Alisa Israel, 48, lost 80 pounds. The mother of two was struggling with serious health issues and was determined to make a change. Photo by Zoe Lake.

Alisa Israel, 48, lost 80 pounds. The mother of two was struggling with serious health issues and was determined to make a change. Photo by Zoe Lake.

Israel joined a type two diabetes support group at the Cooper Green Mercy Hospital in Birmingham, where she quickly was directed down the street to begin attending free eating and wellness classes at the Minority Health and Disparity Center. There she learned she was eating nearly three times the amount she should have been and consuming way too many fats and sugars. Cutting down portion sizes and learning to read labels has helped Israel drop 80 pounds and get down to a size 16 in the past year and a half.

Like many overweight people, Israel did not realize the amount of food she was consuming was slowly killing her.

“I was accepting of my condition,” she said. “Down here you see a lot of heavier people, you think, ‘well, I’m ok.’ I didn’t realize I was hurting my physical self,” Israel said.

Couch sees this lack of consciousness in many of her patients.

“If you ask people who are overweight, they will tell you they don’t eat a lot or don’t eat unhealthily,” Couch said.

Schmitt attributes these portion delusions to modern American culture.

“Most people are overweight in America,” Schmitt said, “It is a disease. There has never been a time in the history of man when food has been more plentiful. It’s easy to be obese in America. Our plates are getting bigger, and we take in way more calories. We don’t have to expend the calories we used to, we have central air, we have central heat. We are not chopping wood anymore.”

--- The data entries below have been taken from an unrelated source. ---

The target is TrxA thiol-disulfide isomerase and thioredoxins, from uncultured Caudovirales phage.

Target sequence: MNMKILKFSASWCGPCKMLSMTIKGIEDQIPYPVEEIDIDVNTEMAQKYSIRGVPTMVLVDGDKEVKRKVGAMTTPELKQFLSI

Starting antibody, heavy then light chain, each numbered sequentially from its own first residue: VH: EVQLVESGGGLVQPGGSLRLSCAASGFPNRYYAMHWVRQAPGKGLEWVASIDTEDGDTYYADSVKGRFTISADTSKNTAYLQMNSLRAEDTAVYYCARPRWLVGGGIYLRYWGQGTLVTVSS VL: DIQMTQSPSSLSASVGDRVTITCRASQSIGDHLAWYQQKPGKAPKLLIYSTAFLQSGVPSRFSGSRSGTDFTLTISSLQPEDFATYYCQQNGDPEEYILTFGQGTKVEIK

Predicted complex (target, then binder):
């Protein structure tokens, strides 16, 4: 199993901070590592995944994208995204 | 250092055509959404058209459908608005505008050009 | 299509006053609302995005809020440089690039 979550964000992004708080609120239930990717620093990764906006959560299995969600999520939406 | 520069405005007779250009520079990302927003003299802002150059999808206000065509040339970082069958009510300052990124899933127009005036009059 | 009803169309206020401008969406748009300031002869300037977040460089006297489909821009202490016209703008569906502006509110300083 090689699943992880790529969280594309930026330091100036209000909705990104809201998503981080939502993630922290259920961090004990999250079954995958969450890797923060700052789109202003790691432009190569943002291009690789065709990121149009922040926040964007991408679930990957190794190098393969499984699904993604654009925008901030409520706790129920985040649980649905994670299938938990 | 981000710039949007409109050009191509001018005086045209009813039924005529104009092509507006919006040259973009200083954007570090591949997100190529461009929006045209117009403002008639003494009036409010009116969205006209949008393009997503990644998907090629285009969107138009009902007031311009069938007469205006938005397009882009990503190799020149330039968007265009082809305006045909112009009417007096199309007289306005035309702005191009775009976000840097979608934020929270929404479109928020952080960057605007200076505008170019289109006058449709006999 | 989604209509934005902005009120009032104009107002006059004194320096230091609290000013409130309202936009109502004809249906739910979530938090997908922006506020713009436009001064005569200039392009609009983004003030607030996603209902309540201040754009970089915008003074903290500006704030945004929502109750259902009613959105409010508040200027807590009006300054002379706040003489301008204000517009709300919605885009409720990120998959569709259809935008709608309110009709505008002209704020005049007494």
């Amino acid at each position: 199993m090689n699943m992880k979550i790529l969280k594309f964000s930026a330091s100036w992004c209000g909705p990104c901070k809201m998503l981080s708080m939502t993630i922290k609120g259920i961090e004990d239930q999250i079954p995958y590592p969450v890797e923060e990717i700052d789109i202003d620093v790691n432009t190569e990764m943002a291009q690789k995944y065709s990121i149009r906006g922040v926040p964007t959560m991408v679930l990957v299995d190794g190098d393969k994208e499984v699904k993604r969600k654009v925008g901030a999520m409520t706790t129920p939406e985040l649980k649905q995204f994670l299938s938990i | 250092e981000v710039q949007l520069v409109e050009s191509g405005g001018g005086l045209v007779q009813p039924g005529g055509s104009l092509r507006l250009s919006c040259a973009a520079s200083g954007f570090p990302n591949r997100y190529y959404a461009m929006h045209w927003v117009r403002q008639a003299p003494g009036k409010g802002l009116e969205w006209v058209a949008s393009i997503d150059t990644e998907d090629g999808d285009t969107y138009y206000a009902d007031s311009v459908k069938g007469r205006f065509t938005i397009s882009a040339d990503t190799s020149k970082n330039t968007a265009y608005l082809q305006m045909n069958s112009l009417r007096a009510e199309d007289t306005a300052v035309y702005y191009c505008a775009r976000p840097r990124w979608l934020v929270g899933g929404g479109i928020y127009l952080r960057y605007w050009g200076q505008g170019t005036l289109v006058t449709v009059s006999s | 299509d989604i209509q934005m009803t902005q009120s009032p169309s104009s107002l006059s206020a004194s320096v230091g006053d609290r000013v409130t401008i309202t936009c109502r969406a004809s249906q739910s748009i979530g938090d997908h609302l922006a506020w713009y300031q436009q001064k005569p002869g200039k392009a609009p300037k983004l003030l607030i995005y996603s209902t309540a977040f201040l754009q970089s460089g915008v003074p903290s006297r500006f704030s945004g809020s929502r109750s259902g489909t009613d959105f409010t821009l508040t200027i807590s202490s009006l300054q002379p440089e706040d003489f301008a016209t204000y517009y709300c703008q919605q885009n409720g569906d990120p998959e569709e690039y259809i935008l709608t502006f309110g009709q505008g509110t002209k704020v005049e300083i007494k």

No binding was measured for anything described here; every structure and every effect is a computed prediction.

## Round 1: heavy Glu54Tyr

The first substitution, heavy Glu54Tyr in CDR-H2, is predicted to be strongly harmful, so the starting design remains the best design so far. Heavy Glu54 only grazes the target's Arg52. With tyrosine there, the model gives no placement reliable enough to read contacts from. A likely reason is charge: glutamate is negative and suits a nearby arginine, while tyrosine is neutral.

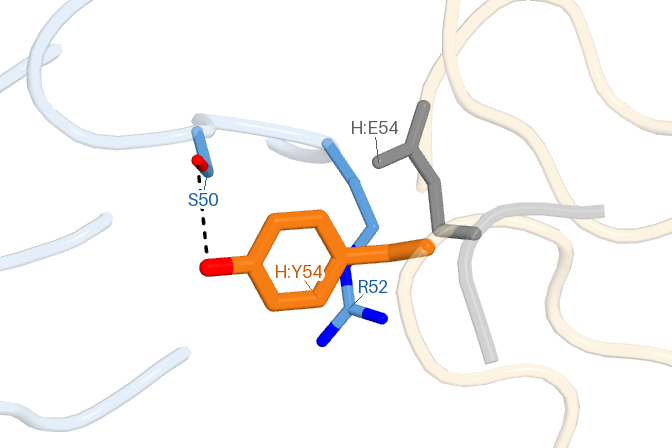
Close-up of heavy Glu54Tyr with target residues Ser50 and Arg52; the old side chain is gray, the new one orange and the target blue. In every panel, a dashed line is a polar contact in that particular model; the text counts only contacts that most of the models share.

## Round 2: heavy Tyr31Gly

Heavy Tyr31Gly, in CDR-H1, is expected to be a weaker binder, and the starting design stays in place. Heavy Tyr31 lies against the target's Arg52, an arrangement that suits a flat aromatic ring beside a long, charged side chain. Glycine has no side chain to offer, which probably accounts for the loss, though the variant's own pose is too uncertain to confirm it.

Schmitt has firsthand experience with the toll obesity can take on a person and a family. Schmitt’s father was morbidly obese, and at 74 underwent a risky bariatric procedure. Now at 83, Schmitt’s father has reversed his diabetes and still lives alone.

“It saved his life,” said Schmitt.

Southern eating may be a large part of the problem.

“It’s the tailgating, and the chicken,” Israel said. “I’ve never heard anyone say that they take baked chicken to a tailgate, its always fried chicken, ribs, big potato salad and coleslaw. That’s what people are eating, and they’re going to consume as much as they can.”

Israel’s story, like so many others’, is a cautionary tale. Her husband, who was obese, died of complications from diabetes, leaving her alone to raise their two children, who are also struggling with their weight.

“Just stop for a minute and think about what you are doing,” she warned. “You’ve got to eat to live, not live to eat.”